Why is Renatus Tactical Acquisition Corp. I currently out of compliance with Nasdaq rules?

Following Matan Fattal’s resignation, Renatus Tactical Acquisition Corp. I’s Audit Committee has fewer than three members and the Board no longer has a majority of independent directors. This causes temporary noncompliance with Nasdaq Listing Rules 5605(c)(2)(A) and 5605(b) on audit committee and board composition.

How is the Board of Renatus Tactical Acquisition Corp. I composed after the resignation?

After Matan Fattal’s departure, the Board of Renatus Tactical Acquisition Corp. I consists of two independent directors, two non-independent directors, and one vacant seat. The vacant seat is intended to be filled by a new independent director to restore Nasdaq governance compliance.

What steps is Renatus Tactical Acquisition Corp. I taking to regain Nasdaq compliance?

Renatus Tactical Acquisition Corp. I has notified Nasdaq of its temporary noncompliance and plans to rely on cure periods under Nasdaq Listing Rules 5605(c)(4)(B) and 5605(b)(1)(A). The company is actively searching for an independent director to join the Board and Audit Committee.

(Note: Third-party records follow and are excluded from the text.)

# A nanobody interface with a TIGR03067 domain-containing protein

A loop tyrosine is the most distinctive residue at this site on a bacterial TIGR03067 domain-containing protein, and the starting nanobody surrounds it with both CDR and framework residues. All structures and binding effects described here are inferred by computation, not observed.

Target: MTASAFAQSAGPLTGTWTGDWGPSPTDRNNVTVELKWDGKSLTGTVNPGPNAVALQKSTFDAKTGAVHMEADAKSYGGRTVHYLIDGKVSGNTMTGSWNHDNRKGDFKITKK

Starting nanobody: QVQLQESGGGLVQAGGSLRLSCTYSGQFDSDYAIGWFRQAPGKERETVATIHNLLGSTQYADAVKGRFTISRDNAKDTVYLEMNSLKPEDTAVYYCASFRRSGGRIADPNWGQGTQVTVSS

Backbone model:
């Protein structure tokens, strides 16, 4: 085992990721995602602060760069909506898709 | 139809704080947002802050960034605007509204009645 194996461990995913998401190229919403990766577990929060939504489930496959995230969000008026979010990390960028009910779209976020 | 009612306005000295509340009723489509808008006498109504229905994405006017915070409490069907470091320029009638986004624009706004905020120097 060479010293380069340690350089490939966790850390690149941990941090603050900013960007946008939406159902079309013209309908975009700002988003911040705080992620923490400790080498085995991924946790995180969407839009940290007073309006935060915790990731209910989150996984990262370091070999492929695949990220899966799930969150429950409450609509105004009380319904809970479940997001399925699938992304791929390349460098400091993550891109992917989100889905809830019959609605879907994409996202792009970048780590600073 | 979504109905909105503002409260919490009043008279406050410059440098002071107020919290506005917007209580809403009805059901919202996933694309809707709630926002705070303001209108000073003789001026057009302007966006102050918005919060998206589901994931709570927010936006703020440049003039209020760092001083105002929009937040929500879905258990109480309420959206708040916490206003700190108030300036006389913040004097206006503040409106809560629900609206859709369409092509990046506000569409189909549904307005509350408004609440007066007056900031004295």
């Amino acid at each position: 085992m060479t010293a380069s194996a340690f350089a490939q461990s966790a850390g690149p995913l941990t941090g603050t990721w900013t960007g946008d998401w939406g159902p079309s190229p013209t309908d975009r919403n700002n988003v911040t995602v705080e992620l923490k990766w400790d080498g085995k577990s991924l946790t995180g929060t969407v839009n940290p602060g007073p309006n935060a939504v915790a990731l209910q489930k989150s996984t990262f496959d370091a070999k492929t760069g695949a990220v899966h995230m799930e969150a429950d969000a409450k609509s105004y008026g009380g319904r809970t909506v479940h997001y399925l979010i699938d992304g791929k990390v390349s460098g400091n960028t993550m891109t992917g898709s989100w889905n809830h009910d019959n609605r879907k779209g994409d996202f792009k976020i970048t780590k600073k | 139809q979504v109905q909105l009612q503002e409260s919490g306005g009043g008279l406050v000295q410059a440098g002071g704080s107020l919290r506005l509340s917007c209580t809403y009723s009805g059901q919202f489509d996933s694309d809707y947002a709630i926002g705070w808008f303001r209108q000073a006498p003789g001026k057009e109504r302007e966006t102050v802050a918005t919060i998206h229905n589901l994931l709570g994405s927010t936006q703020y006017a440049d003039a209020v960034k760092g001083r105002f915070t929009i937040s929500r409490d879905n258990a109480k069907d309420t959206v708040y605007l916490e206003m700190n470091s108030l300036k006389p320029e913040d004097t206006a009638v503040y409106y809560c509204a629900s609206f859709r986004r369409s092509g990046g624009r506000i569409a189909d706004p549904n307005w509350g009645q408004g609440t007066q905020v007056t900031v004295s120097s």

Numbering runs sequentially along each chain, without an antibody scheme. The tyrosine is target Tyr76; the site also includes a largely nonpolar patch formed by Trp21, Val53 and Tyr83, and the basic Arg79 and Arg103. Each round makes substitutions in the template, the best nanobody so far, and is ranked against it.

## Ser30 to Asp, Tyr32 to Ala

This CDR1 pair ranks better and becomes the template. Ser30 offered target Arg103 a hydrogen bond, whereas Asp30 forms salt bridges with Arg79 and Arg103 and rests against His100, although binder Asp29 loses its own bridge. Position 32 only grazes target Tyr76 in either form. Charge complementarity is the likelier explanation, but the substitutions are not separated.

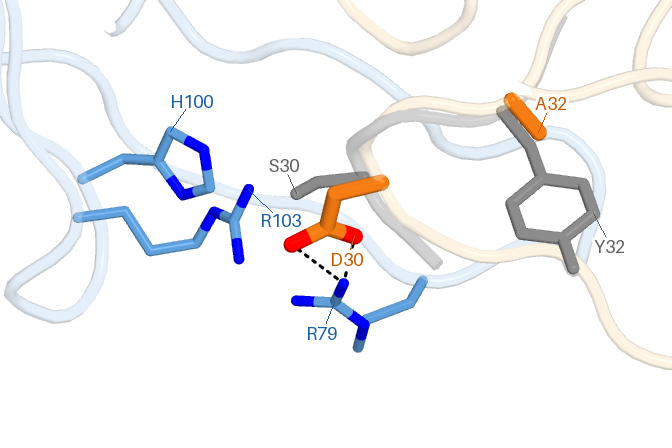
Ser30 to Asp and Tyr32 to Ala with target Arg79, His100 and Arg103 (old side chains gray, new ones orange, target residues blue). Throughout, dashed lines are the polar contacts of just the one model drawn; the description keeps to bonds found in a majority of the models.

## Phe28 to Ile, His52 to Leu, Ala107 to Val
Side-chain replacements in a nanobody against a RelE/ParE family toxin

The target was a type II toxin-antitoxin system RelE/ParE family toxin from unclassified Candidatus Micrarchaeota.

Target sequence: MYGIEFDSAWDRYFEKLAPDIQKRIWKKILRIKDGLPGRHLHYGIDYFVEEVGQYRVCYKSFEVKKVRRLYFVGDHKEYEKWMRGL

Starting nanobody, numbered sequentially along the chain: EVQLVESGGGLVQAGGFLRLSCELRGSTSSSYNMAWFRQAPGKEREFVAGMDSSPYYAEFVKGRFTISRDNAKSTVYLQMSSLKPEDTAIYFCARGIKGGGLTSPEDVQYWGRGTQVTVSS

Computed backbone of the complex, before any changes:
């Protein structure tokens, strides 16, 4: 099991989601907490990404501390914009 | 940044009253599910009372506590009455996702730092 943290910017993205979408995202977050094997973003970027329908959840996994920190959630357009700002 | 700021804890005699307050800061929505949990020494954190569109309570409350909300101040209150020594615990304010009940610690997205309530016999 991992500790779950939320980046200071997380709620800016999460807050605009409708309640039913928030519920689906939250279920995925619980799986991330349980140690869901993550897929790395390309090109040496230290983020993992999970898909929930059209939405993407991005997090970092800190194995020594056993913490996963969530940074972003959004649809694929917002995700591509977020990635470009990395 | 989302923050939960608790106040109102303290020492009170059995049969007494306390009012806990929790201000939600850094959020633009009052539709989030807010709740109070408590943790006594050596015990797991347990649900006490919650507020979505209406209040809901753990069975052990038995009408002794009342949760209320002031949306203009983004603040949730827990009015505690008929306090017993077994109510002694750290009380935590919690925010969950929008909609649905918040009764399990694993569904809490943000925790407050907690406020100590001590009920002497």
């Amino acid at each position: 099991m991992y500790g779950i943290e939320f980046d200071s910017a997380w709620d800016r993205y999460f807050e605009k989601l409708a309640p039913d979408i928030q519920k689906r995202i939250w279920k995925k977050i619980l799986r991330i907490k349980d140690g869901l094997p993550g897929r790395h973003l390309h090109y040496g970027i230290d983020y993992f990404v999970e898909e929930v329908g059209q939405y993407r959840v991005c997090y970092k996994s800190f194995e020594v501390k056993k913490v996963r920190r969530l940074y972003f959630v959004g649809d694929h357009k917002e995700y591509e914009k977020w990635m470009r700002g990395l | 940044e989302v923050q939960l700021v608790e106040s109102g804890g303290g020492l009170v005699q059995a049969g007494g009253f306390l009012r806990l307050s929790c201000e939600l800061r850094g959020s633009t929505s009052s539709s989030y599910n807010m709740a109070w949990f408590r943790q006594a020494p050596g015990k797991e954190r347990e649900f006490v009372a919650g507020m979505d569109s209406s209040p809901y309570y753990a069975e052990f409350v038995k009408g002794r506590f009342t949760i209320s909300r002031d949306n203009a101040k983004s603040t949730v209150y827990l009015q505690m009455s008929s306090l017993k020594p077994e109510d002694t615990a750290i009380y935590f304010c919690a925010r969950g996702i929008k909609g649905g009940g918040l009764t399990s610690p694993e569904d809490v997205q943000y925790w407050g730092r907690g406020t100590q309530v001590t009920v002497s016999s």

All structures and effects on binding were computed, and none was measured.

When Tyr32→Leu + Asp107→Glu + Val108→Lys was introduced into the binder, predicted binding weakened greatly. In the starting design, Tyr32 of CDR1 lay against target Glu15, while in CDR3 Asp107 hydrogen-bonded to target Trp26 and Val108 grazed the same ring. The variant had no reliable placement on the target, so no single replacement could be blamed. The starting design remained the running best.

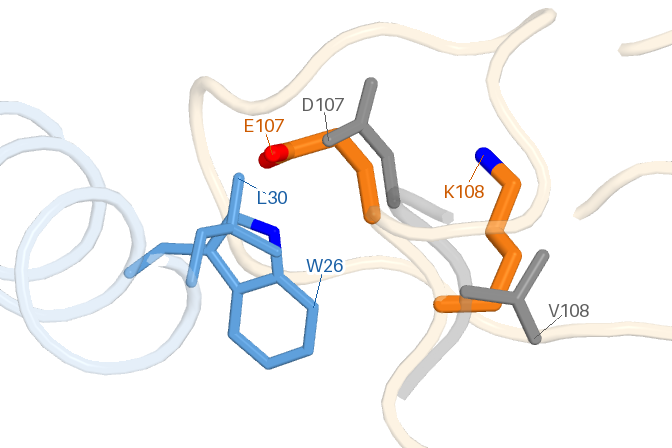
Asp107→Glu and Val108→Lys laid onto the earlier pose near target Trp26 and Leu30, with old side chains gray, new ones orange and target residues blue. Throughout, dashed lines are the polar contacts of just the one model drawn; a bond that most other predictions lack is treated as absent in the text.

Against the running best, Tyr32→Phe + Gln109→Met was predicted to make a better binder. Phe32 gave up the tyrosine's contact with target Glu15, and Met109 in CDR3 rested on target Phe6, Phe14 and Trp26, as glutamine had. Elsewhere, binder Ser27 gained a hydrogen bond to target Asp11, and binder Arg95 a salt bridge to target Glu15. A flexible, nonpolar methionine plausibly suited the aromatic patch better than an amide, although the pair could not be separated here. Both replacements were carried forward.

Did Matan Fattal resign from Renatus Tactical Acquisition Corp. I due to a disagreement?

The company stated that Matan Fattal’s resignation from the Board and its committees was not the result of any dispute or disagreement with Renatus Tactical Acquisition Corp. I or its Board regarding operations, policies, or practices, indicating a non-contentious departure.

What securities of Renatus Tactical Acquisition Corp. I are listed on Nasdaq and under which symbols?

Renatus Tactical Acquisition Corp. I has units, Class A ordinary shares, and warrants listed on the Nasdaq Global Market. The units trade under RTACU, the Class A ordinary shares under RTAC, and the warrants under RTACW, each tied to its SPAC structure.